By: IPP Bureau
Last updated : November 21, 2025 9:52 am
This is the first and only subcutaneous immune checkpoint inhibitor available in Europe
Global pharma giant Merck has announced that the European Commission has approved a new subcutaneous formulation of its blockbuster cancer therapy, KEYTRUDA (pembrolizumab).
The new form, marketed in the EU as KEYTRUDA SC, offers a faster, more convenient injection and expands treatment options for patients across all 33 approved indications in Europe, according to the company, known as MSD outside North America.
KEYTRUDA SC combines pembrolizumab with berahyaluronidase alfa, a human hyaluronidase variant developed by Alteogen Inc., allowing the therapy to be administered under the skin in just one minute every three weeks or two minutes every six weeks. In the US, the therapy is known as KEYTRUDA QLEX.

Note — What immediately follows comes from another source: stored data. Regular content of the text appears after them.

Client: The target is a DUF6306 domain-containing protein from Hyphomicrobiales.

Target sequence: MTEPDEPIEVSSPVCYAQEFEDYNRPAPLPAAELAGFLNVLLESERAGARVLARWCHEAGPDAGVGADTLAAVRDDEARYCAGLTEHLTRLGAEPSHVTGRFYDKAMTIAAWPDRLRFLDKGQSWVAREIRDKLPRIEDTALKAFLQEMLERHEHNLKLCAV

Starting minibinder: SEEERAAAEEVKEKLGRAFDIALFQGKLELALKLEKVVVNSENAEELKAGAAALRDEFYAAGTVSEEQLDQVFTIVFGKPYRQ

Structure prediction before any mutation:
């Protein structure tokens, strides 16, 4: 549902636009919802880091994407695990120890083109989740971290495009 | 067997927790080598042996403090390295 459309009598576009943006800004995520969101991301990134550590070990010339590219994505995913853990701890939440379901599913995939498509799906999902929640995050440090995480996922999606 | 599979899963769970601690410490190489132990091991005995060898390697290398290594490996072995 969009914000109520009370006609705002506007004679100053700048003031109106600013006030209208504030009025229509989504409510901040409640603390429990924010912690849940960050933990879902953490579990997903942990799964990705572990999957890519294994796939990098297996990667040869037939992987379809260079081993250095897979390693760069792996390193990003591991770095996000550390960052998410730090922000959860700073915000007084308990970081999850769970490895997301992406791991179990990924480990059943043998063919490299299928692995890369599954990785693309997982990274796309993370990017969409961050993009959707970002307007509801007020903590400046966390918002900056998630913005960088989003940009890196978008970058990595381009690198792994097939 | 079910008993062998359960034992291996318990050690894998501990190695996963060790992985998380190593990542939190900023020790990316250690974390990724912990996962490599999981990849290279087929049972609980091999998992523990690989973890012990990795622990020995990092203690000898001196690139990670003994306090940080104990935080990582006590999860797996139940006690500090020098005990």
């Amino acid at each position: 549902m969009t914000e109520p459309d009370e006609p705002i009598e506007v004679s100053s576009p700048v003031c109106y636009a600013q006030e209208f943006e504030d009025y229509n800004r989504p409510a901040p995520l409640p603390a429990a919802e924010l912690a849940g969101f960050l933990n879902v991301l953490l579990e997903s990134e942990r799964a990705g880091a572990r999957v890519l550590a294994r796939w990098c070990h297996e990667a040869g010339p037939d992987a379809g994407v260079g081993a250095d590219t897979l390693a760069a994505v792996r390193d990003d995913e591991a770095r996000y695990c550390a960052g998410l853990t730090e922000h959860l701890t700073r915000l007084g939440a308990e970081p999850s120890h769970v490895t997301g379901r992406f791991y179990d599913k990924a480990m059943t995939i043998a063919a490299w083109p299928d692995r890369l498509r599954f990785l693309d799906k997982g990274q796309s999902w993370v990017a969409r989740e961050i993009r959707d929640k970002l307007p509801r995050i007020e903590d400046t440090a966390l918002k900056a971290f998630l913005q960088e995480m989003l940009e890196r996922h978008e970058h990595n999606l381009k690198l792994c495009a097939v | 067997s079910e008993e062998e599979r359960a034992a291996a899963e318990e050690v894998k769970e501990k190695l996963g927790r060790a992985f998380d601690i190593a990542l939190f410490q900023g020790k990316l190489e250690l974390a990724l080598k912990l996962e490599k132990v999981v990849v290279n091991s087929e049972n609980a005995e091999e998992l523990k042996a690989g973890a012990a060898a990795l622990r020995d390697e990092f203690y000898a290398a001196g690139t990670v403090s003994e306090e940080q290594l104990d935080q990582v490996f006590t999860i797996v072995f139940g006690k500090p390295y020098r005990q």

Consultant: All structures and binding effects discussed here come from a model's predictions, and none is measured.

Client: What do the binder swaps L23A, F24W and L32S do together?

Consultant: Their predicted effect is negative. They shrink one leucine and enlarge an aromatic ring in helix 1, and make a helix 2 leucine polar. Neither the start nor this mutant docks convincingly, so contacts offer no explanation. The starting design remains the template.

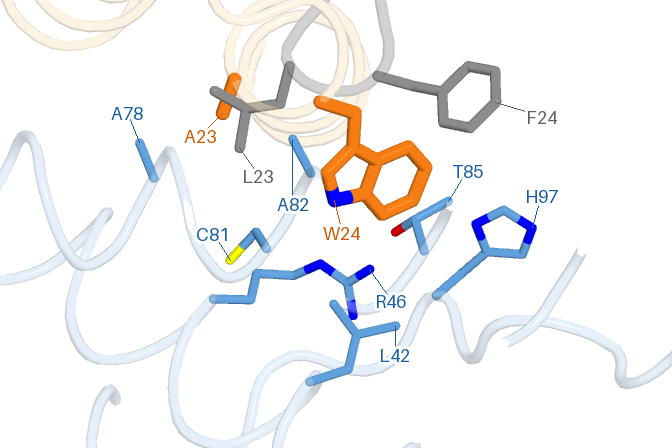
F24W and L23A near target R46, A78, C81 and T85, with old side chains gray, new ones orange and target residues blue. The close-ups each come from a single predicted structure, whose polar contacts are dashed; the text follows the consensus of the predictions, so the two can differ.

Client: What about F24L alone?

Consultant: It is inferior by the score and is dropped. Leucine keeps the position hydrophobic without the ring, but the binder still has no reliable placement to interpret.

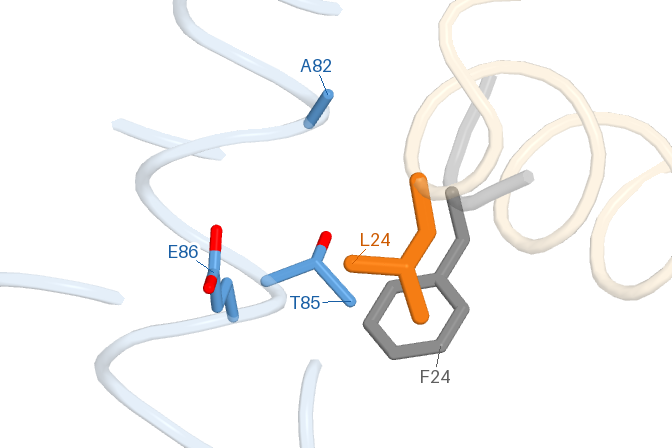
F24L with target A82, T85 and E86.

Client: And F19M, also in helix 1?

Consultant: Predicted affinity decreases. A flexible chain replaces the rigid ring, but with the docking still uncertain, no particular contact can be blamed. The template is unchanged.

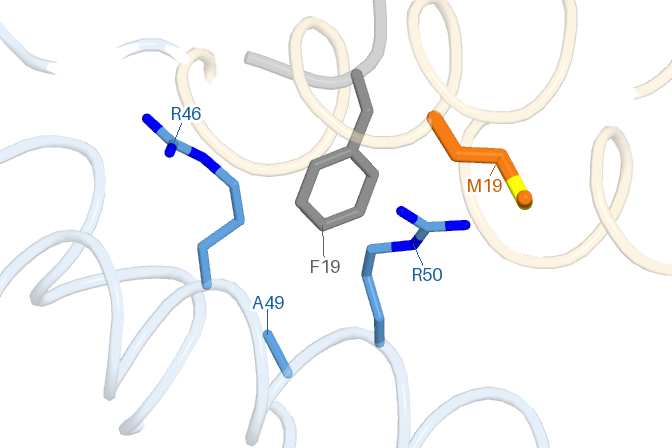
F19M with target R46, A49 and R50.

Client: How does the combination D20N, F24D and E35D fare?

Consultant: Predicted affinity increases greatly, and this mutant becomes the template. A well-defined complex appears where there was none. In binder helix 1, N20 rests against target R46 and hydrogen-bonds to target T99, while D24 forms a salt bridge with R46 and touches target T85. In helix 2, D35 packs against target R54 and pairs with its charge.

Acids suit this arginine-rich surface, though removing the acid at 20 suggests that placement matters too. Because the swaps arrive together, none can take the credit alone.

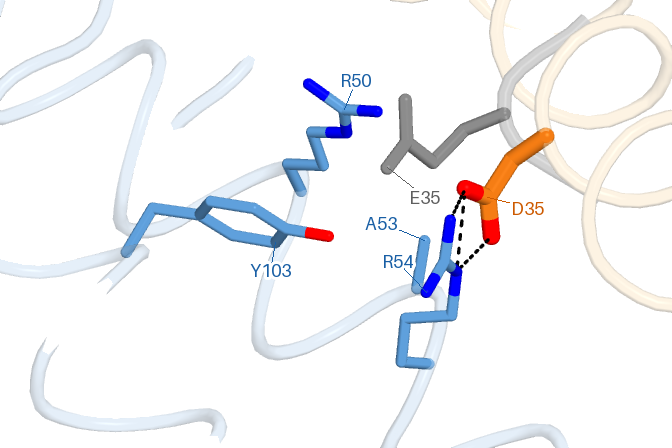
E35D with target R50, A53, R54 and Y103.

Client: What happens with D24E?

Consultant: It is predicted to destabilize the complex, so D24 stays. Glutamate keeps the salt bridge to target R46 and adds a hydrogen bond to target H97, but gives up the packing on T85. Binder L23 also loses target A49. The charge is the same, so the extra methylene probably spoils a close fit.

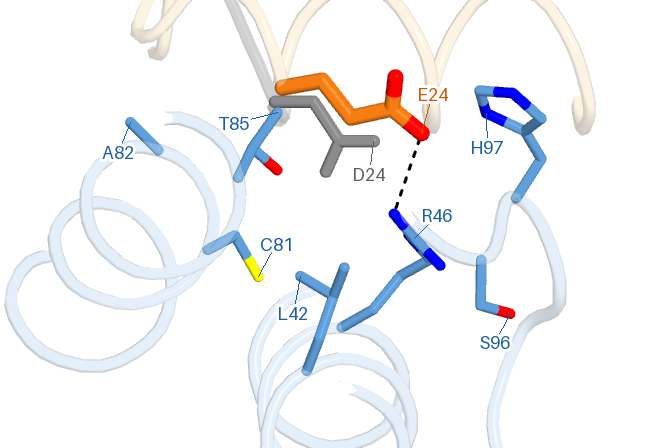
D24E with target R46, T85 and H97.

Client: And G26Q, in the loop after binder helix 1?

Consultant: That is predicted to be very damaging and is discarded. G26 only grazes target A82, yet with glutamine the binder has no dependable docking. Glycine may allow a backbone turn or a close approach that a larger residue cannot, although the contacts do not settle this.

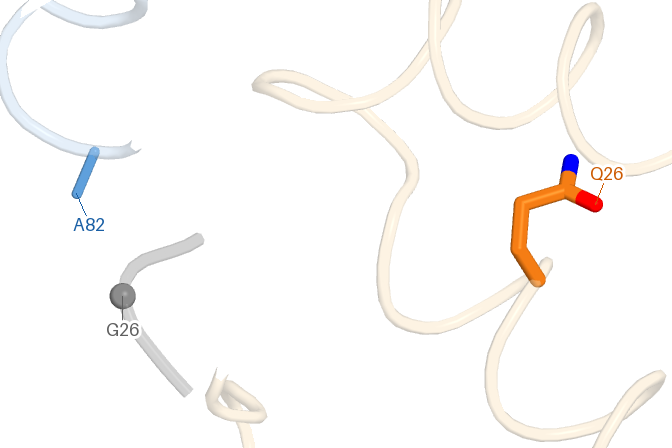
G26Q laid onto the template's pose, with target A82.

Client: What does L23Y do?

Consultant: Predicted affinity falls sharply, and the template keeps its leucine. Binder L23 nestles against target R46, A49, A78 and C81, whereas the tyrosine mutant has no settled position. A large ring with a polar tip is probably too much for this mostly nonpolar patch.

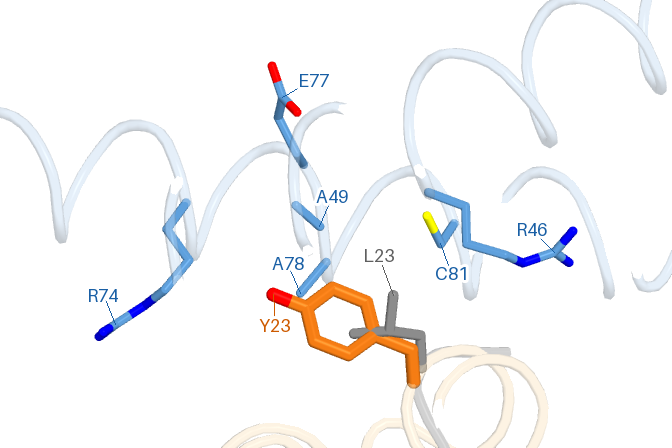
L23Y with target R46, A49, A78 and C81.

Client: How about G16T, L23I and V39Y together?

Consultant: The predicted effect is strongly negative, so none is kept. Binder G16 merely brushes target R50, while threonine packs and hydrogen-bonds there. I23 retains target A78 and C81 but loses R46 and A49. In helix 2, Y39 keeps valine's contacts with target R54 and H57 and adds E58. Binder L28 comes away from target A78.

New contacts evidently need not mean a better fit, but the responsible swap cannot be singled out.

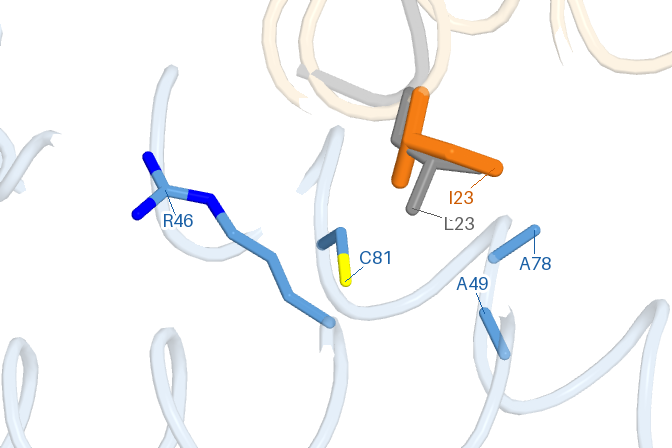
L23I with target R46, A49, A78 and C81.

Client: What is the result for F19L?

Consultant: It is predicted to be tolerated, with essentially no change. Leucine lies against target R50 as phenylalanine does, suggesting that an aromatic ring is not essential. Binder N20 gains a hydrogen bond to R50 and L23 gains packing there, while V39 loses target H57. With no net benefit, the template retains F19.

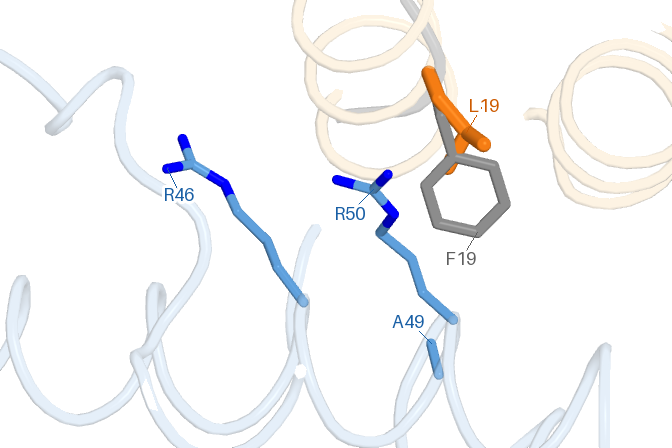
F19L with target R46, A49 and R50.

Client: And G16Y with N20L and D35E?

"This is the first and only subcutaneous immune checkpoint inhibitor available in Europe,” said Dr Marjorie Green, senior VP of oncology at Merck Research Laboratories. “KEYTRUDA SC offers faster administration, flexible dosing, and more options for patients to receive therapy in different healthcare settings.”
The approval is based on the pivotal Phase 3 3475A-D77 trial in patients with treatment-naïve metastatic non-small cell lung cancer (NSCLC) without EGFR, ALK, or ROS1 tumor mutations.
The trial compared KEYTRUDA SC to standard intravenous KEYTRUDA, both combined with chemotherapy. Results showed nearly identical efficacy: overall response rates were 45% for KEYTRUDA SC and 42% for intravenous KEYTRUDA, with no meaningful differences in progression-free or overall survival.
The trial enrolled 377 patients randomized 2:1 to KEYTRUDA SC (790 mg/9,600 units) or KEYTRUDA (400 mg) every six weeks alongside platinum-based chemotherapy. KEYTRUDA SC’s safety profile was consistent with the established intravenous formulation, with the most common adverse reactions being nausea (25%), fatigue (25%), and musculoskeletal pain (21%).
The EU approval covers all 27 member states plus Iceland, Liechtenstein, and Norway. Timing for commercial availability in individual countries will depend on national reimbursement processes.
KEYTRUDA, a humanized monoclonal antibody, works by blocking PD-1 from interacting with its ligands PD-L1 and PD-L2, reactivating T cells to detect and attack tumor cells. The introduction of KEYTRUDA SC represents a patient-focused evolution of one of the world’s leading cancer immunotherapies.